Level 1 evidence now shows that thrombolysis in cases of acute ischaemic stroke is effective if administered within 3 hours of stroke onset. This benefit has been shown to be time dependent and potentially extends beyond 3 hours, with evidence that potentially viable penumbral tissue may be present in a significant proportion of cases well beyond 3-6 hours and, in isolated cases, perhaps up to 48 hours. This exposes a "stroke recovery gap", the difference observed between the clinical response to thrombolytic therapy in a given population of patients presenting with ischaemic stroke and the potential clinical recovery if all of the penumbra were salvaged under ideal circumstances. The means of bridging this "stroke recovery gap" using thrombolysis must involve extending the therapeutic time window (i.e. the time between stroke onset and administration of thrombolytics). Approaches to do this include the use of: (i) improved patient selection with modern neuroimaging techniques, particularly magnetic resonance imaging using perfusion-weighted image/diffusion-weighted image mismatch; (ii) newer thrombolytic agents; (iii) lower doses of these agents; (iv) varied methods of administration of thrombolytic therapy including combined intravenous and intra-arterial approaches; and (v) adjunctive therapies such as neuroprotectants. Should these means of extending the time window for thrombolysis prove successful, a more widespread use of this form of acute stroke therapy will be possible.     

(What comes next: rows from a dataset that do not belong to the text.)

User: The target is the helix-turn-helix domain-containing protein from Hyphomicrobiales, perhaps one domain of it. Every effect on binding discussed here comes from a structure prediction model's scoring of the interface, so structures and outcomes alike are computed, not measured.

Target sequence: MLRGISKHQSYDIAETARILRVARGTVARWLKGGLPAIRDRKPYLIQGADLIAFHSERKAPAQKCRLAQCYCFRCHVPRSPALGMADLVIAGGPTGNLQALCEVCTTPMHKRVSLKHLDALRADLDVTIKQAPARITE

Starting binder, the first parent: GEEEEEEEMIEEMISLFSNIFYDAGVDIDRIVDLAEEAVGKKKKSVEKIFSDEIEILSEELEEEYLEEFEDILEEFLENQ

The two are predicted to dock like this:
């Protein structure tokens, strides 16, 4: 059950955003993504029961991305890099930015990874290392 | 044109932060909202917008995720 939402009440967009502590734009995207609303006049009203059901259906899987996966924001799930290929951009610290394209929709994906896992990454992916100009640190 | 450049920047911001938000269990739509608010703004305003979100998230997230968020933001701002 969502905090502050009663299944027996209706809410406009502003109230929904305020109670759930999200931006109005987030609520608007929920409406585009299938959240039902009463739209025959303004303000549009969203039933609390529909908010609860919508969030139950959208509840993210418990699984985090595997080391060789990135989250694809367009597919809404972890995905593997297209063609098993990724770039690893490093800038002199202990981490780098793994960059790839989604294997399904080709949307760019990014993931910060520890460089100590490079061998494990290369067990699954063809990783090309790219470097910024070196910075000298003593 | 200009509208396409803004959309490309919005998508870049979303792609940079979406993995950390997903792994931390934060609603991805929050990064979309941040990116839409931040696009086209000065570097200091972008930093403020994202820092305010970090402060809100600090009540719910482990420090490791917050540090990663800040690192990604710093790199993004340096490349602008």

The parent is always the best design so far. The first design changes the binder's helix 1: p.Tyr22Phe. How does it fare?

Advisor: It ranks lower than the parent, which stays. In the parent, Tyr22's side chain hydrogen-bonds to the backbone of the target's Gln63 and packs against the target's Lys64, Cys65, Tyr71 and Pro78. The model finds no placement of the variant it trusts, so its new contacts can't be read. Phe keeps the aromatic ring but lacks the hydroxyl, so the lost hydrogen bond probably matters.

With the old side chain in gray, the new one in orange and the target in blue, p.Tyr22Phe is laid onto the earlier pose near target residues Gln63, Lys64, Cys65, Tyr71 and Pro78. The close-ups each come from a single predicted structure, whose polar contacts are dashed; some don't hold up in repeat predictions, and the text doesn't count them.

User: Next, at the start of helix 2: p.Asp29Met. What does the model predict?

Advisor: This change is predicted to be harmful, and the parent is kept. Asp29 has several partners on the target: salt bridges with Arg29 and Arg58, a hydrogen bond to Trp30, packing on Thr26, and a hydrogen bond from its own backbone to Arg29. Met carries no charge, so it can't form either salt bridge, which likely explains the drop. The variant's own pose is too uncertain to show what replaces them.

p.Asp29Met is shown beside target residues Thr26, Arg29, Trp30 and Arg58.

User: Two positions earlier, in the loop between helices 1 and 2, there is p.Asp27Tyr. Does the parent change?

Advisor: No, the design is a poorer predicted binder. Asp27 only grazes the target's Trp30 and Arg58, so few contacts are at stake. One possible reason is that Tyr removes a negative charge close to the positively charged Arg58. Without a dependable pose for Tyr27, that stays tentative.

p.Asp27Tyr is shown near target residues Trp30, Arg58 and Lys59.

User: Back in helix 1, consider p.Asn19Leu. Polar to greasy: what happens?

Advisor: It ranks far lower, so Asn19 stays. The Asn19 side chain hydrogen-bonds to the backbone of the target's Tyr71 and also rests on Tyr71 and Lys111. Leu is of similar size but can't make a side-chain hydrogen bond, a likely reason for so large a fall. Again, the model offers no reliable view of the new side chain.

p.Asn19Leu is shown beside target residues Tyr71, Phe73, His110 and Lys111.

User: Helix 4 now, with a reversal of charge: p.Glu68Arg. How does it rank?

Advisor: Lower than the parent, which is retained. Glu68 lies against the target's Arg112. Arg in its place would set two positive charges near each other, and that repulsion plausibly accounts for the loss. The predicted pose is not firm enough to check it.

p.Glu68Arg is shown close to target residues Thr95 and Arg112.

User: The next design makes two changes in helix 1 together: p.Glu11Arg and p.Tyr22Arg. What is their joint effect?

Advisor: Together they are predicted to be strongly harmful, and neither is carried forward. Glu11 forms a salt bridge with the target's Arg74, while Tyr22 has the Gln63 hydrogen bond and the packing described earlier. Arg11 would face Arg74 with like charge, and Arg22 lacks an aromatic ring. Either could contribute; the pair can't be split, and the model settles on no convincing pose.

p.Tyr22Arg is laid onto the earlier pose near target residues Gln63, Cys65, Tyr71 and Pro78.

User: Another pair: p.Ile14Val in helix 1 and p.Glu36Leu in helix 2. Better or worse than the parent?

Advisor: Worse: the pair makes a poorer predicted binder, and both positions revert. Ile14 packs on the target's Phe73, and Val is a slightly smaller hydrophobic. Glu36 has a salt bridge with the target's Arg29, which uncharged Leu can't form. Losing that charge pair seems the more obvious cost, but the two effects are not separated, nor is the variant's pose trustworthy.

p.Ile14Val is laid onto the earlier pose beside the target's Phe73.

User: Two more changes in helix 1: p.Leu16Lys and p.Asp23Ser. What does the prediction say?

Plasminogen activation-based thrombolysis for ischaemic stroke: the diversity of targets may demand new approaches

The plasminogen activating enzyme system has been exploited and harnessed for therapeutic, mainly thrombolytic benefit for many years. While plasminogen activator-based thrombolysis turned out to be a resounding success, it has become apparent that the "plasminogen activating system" per se is not only designed to simply remove fibrin and some other matrix proteins. Indeed, the plasminogen activators and the plasminogen activator inhibitors have important effects on cell signalling through both proteolytic and non-proteolytic means and can promote unwanted side effects, particularly in the brain. Tissue type plasminogen activator (t-PA) was heralded as a fibrin-selective plasminogen activator and subjected to clinical development in the early 1980's initially for the treatment of patients with myocardial infarction. t-PA was given FDA approval in the mid 1990's for use in ischaemic stroke patients, but it could only be administered within a short 3h window post- stroke as later use was associated with an increased risk of intracerebral haemorrhage. Hence only a small percentage of these patients were eligible for thrombolysis to restore blood flow to the brain. Since t-PA-mediated plasmin generation is not only impacting on the cerebral blood clot, extending the therapeutic time window for thrombolysis is not a simple task. The ultimate success will depend on how well the future generation of thrombolytic agents promote efficacious removal of a fibrin clot without promoting collateral damage particularly in the brain.